LSD? You're gonna want to get rid of that weak diff, as it will be a major weak link after that power is added, and trust me, you don't want to put it all back together, drive it for a week, and then have to take it all the way apart again.
 
If you're going to put headers on the car, you're better off doing it with the motor out!
 
LSD? You're gonna want to get rid of that weak diff, as it will be a major weak link after that power is added, and trust me, you don't want to put it all back together, drive it for a week, and then have to take it all the way apart again.

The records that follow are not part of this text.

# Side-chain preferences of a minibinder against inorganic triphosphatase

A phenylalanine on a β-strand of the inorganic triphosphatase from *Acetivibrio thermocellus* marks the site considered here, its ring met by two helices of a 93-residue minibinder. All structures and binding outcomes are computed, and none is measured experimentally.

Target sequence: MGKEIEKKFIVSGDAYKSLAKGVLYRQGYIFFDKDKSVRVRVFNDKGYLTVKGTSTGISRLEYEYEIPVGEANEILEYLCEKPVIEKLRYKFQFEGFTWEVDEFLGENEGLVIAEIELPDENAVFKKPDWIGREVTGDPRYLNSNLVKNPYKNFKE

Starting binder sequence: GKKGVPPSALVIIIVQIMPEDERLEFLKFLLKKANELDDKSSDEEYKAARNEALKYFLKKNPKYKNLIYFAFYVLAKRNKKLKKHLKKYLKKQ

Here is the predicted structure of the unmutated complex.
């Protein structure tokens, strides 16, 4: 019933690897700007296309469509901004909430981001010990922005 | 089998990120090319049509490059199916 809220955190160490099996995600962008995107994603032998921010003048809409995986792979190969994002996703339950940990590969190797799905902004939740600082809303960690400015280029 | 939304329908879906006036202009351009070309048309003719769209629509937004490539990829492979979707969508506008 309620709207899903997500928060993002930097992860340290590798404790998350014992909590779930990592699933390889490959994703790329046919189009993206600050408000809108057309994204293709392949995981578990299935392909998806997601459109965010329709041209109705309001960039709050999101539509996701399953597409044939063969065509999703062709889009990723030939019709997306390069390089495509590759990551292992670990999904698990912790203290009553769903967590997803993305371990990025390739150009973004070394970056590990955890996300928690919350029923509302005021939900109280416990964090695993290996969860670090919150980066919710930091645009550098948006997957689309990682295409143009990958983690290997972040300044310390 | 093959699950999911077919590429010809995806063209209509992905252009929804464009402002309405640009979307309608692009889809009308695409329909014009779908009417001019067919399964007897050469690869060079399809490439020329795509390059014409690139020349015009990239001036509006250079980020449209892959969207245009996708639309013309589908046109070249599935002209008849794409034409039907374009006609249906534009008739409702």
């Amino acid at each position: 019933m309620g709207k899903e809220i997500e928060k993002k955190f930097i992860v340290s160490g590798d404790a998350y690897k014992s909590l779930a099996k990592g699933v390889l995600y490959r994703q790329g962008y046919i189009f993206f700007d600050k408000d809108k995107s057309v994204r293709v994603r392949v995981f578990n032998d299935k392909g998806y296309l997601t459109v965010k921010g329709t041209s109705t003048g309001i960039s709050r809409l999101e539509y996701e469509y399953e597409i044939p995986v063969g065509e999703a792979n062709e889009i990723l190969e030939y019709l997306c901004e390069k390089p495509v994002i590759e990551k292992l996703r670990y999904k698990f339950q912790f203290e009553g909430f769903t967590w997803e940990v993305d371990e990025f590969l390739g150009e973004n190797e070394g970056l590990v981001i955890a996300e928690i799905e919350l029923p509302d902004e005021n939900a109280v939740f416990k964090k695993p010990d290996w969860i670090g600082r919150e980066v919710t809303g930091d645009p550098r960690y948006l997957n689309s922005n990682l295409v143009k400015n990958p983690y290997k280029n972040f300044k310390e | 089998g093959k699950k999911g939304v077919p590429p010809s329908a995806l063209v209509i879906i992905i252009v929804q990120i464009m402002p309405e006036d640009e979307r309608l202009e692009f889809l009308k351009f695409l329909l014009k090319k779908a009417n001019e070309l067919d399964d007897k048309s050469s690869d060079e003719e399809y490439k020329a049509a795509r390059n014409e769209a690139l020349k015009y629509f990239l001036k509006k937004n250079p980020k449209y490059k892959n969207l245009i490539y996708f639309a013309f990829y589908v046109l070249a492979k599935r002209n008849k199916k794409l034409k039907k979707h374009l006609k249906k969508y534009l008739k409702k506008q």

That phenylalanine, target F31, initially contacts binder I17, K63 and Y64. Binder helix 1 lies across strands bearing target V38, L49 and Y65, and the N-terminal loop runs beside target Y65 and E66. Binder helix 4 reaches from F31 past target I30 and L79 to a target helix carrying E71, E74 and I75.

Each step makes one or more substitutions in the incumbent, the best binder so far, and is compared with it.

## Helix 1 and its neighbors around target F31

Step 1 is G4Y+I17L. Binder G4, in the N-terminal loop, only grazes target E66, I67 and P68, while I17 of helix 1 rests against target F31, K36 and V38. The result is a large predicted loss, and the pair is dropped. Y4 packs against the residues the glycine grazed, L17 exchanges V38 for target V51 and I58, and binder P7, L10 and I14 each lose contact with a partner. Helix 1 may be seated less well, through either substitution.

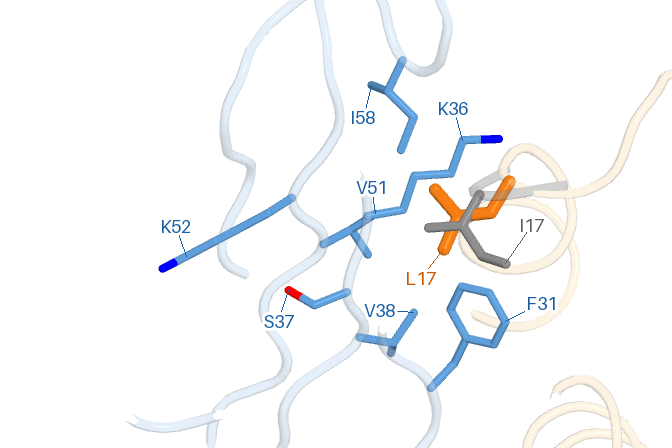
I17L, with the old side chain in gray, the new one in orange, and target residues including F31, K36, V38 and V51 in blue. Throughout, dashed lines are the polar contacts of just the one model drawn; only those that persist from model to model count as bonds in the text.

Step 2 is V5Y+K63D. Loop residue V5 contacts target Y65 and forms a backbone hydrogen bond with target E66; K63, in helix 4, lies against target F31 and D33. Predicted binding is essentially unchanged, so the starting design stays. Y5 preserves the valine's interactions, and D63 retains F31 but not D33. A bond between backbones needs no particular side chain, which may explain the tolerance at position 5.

I'd kind of closed my eyes about the diff, hoping it would magically become better. I have no idea about diffs, where to source, how hard they are to fit etc

If you're going to put headers on the car, you're better off doing it with the motor out!

Yep, that's being done :)
 
Well my friend, it's time to open your eyes and lose some money, Torsens are discontinued (I believe) but you can sometimes find them on e-bay or in the classifieds, Quaife is pretty much your only source for a brand new one, which www.ultrarev.com seems to have a fair price on them (somewhere around $800 IIRC) but whichever you go with GET ONE! Definitely a must have if you don't want to pull the tranny again, it'll save you money in the long run.
 
FYI, a four-puck clutch is going to chatter and have harsh engagement. I think that a Kevlar clutch would be well suited, which I don't see widely used in the CSVT community. A 3.0L engine isn't going to produce nearly enough power to hurt a kevlar clutch like this, and this engages smooth like OEM style yet has a definite bite.

FYI: Kevlar clutches are hugely popular in the Probe, 626 and MX6 crowd. Boosted KLs (Mazda 2.5L) with ~300whp/wtq run just fine on these. When I upgrade my csvt clutch, which feels like a cheap dyno-wtf $50 clutch from Autozoe, I'll definitely use Kevlar.